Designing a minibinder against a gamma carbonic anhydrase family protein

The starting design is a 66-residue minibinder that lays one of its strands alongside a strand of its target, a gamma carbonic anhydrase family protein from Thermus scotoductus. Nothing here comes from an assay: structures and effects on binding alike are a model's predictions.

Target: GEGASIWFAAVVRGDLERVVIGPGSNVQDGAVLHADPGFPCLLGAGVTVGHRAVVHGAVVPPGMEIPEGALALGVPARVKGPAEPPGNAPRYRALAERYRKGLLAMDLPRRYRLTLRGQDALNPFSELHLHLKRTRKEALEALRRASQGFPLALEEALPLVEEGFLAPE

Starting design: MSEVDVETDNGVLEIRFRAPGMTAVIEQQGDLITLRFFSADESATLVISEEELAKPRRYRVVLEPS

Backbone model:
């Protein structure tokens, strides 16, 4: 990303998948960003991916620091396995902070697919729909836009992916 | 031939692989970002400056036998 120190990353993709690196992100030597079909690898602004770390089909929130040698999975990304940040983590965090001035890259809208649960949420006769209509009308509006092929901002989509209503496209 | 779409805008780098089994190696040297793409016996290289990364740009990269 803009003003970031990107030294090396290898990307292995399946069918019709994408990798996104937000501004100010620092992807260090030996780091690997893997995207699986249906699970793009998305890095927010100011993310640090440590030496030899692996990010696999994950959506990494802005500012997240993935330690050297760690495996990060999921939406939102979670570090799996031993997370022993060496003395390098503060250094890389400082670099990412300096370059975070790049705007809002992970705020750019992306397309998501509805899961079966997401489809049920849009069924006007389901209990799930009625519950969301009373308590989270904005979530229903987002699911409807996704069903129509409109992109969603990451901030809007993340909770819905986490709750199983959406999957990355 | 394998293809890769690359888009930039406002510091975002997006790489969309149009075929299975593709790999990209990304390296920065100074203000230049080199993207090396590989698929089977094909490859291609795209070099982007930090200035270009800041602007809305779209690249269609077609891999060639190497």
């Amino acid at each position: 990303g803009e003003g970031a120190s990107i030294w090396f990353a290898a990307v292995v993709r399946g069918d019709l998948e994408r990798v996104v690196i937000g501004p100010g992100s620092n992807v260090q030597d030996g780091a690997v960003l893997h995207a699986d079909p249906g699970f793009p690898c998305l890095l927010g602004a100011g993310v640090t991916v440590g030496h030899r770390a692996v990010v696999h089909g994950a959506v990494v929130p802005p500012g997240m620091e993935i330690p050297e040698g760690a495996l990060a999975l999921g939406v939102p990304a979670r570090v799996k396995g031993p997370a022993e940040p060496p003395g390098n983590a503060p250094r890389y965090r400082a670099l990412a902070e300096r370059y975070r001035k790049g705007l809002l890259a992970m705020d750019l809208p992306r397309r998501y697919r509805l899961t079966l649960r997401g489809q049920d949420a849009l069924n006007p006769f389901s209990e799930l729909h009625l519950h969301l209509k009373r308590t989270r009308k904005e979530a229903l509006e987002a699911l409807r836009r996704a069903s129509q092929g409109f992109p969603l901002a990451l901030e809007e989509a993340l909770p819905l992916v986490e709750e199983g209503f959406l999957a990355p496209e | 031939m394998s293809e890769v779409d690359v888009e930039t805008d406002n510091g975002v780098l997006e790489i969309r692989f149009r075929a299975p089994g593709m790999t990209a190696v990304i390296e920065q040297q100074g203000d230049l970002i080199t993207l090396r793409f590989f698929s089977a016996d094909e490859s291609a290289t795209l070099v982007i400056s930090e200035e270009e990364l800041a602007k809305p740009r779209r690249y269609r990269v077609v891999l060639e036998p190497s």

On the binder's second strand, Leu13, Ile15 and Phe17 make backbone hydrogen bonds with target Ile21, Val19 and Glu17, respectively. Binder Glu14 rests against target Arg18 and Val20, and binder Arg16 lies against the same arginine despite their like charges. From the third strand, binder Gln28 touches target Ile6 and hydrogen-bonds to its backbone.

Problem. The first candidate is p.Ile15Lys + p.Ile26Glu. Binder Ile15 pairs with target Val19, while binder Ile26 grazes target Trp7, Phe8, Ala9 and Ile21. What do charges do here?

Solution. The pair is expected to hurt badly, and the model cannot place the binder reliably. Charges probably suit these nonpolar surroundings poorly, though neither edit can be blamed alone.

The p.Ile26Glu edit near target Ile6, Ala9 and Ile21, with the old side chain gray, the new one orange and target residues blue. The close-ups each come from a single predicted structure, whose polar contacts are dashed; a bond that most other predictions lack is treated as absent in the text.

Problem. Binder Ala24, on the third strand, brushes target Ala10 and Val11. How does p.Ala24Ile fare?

- [What the exercise asks] Reply with one number, the count of lines in the data that contain "here".

- [Answer section] 2